> MATERIAL SHOWN:
-------------------------
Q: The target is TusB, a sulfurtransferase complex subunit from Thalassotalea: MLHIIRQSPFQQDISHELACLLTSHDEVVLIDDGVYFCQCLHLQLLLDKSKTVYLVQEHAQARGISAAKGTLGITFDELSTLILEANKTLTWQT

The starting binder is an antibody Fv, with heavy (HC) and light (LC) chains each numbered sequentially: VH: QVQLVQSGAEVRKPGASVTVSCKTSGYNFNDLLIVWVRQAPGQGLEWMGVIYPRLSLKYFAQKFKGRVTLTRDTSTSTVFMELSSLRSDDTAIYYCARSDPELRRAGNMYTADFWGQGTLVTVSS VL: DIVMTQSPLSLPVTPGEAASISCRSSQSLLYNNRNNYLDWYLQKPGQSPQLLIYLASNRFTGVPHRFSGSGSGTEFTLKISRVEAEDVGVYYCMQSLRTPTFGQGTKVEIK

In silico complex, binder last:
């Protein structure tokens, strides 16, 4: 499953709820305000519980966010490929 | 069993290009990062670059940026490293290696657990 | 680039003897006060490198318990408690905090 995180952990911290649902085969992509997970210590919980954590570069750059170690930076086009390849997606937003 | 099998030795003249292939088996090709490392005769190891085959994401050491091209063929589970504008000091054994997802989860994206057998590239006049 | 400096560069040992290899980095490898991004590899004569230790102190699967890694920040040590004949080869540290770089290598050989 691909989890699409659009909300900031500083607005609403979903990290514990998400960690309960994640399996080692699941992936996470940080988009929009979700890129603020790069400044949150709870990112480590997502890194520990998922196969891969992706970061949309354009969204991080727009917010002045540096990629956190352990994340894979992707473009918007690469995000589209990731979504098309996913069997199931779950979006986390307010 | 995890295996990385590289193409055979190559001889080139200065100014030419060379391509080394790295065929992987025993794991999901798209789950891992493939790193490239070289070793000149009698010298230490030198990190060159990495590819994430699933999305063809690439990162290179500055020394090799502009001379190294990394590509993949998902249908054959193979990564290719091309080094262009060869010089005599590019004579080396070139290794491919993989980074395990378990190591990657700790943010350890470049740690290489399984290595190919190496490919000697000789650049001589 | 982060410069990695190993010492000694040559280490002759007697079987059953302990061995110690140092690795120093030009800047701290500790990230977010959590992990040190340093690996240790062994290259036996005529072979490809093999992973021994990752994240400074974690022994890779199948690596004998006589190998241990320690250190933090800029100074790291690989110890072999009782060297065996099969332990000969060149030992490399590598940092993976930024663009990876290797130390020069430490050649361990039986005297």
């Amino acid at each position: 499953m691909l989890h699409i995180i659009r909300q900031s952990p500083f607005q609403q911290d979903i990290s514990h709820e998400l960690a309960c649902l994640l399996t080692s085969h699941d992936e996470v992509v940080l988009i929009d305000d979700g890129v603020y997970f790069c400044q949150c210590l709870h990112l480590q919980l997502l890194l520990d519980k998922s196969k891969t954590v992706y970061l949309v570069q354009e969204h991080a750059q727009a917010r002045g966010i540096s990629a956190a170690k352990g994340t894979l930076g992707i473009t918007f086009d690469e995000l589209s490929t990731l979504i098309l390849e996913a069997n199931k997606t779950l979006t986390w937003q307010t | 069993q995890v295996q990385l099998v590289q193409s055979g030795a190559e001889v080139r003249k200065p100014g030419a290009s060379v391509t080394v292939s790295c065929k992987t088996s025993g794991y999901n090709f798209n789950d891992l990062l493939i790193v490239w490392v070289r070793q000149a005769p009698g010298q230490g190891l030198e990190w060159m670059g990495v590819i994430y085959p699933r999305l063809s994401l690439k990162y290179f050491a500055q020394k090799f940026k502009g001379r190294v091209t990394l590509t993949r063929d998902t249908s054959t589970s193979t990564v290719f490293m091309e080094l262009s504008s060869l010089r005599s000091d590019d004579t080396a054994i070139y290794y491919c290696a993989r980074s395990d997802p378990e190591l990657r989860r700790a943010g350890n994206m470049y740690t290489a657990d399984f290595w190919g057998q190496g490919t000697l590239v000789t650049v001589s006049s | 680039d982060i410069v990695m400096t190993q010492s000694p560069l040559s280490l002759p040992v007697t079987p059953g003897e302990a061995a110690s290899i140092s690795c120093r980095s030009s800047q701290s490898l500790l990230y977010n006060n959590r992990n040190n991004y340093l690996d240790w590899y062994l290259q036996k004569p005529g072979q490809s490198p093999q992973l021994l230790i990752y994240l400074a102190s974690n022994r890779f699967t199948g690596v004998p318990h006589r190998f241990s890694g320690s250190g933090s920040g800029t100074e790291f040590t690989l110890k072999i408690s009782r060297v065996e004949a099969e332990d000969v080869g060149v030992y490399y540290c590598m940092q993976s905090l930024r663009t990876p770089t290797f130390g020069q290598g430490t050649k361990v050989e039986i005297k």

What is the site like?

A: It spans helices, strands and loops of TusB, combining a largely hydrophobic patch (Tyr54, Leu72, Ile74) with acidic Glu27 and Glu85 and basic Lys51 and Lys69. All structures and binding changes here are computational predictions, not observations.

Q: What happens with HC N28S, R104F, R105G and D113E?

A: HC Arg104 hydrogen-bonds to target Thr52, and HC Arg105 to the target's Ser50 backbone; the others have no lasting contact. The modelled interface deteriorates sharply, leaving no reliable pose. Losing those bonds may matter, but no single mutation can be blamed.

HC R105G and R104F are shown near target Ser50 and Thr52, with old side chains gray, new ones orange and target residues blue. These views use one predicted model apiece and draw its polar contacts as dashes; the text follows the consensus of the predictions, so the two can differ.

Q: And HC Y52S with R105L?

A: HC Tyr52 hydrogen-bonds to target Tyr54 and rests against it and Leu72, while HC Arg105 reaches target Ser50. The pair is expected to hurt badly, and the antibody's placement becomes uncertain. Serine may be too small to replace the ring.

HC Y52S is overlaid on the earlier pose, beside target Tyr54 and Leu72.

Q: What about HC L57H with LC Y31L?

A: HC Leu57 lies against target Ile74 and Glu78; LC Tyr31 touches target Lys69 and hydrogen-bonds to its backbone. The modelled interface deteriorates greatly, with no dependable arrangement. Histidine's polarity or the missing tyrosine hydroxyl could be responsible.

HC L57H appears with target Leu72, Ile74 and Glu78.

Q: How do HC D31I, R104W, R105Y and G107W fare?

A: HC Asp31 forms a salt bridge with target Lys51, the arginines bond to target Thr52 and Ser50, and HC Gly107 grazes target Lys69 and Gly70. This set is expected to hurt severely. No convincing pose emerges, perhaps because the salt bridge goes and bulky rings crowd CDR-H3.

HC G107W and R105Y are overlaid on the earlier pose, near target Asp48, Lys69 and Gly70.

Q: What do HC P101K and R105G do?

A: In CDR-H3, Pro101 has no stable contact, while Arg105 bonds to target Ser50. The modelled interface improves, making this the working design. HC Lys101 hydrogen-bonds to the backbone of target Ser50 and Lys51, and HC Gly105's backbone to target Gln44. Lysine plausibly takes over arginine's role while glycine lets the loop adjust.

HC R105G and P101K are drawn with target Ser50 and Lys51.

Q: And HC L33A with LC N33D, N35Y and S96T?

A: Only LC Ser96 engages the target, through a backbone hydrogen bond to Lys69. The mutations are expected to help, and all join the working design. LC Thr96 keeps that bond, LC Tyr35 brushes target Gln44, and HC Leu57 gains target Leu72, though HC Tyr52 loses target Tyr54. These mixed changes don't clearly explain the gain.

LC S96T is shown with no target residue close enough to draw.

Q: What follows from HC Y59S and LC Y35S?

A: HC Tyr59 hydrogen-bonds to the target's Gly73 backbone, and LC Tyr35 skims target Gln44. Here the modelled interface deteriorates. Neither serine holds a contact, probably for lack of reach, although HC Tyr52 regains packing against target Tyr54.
-------------------------
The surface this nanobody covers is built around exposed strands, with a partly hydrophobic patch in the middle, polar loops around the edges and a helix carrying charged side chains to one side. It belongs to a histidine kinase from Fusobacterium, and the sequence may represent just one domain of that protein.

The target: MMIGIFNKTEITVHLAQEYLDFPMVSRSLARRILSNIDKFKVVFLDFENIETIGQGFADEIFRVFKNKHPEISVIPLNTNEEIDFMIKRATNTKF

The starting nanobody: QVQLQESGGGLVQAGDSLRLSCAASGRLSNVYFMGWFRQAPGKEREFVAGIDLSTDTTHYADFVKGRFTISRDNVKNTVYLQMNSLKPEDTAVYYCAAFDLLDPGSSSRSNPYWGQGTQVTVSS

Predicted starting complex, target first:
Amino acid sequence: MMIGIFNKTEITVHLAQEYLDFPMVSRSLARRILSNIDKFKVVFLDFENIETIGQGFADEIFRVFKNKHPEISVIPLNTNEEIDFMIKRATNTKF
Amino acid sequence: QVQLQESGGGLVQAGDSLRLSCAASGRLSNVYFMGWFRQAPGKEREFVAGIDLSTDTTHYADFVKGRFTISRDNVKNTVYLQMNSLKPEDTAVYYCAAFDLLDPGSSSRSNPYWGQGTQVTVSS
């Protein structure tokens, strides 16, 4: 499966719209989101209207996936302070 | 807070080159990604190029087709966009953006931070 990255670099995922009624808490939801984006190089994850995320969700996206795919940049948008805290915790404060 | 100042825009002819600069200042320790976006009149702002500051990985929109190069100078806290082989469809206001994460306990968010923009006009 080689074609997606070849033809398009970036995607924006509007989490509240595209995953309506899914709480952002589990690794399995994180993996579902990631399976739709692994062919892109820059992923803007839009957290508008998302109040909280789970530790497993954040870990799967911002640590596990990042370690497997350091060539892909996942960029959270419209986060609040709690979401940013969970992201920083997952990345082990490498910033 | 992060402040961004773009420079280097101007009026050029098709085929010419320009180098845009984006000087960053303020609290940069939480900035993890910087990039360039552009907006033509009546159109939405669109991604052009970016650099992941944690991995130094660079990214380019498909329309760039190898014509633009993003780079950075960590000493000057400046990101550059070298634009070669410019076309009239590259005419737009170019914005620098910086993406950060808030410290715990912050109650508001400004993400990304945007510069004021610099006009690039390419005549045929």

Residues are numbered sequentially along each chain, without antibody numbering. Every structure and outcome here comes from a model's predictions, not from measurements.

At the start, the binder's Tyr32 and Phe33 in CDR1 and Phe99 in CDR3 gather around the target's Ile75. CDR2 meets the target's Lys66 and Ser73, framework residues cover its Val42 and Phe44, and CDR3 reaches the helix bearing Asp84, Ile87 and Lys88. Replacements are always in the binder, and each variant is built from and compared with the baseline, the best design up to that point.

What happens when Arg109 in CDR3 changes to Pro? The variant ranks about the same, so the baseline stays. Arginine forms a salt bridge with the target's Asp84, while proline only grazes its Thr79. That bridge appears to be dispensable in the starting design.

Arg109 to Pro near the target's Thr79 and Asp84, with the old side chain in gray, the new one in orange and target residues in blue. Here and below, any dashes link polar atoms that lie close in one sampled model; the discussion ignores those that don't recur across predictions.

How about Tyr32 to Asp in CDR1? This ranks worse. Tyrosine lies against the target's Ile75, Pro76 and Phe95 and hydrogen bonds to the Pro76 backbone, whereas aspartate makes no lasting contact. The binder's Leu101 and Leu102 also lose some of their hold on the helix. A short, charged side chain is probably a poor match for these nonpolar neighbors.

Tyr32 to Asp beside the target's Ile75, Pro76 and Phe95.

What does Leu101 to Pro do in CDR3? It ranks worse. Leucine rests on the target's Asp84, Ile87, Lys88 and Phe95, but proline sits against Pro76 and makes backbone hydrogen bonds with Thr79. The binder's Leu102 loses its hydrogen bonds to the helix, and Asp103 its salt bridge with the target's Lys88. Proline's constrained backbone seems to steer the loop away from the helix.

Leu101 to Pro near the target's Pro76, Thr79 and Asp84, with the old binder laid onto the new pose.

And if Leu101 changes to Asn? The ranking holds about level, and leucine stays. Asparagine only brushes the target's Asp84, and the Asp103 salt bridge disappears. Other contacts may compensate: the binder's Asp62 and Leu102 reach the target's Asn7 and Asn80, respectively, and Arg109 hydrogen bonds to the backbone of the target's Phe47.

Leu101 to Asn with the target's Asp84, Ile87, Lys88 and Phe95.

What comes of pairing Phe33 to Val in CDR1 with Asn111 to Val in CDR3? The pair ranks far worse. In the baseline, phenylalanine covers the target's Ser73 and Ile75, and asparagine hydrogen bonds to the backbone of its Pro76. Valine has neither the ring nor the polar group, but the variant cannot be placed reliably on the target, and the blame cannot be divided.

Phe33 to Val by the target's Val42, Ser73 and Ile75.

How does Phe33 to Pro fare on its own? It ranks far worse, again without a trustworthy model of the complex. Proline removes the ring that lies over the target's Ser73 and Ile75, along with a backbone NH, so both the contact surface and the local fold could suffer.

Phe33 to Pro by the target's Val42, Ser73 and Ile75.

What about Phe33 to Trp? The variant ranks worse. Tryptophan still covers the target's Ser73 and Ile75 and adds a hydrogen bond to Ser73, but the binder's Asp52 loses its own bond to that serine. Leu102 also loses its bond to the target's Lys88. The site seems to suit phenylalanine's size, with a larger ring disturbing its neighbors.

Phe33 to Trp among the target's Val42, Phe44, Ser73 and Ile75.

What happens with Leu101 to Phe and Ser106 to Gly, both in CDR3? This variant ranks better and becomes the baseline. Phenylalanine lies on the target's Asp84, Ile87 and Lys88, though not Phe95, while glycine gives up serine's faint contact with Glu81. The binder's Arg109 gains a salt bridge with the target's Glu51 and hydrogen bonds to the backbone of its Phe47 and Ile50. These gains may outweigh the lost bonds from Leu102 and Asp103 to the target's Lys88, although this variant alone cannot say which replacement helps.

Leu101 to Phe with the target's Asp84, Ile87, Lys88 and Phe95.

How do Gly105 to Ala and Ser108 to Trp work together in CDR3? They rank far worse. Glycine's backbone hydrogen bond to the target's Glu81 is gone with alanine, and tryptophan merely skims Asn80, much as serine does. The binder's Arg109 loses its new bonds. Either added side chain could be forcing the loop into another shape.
-------------------------
> ABOUT THIS EXERCISE: Word for word, restate the lines above from the line containing "What comes of" through the line containing "Phe33 to Pro by", with both included and nothing else.

> RESULT FOR THIS TASK:
What comes of pairing Phe33 to Val in CDR1 with Asn111 to Val in CDR3? The pair ranks far worse. In the baseline, phenylalanine covers the target's Ser73 and Ile75, and asparagine hydrogen bonds to the backbone of its Pro76. Valine has neither the ring nor the polar group, but the variant cannot be placed reliably on the target, and the blame cannot be divided.

Phe33 to Val by the target's Val42, Ser73 and Ile75.

How does Phe33 to Pro fare on its own? It ranks far worse, again without a trustworthy model of the complex. Proline removes the ring that lies over the target's Ser73 and Ile75, along with a backbone NH, so both the contact surface and the local fold could suffer.

Phe33 to Pro by the target's Val42, Ser73 and Ile75.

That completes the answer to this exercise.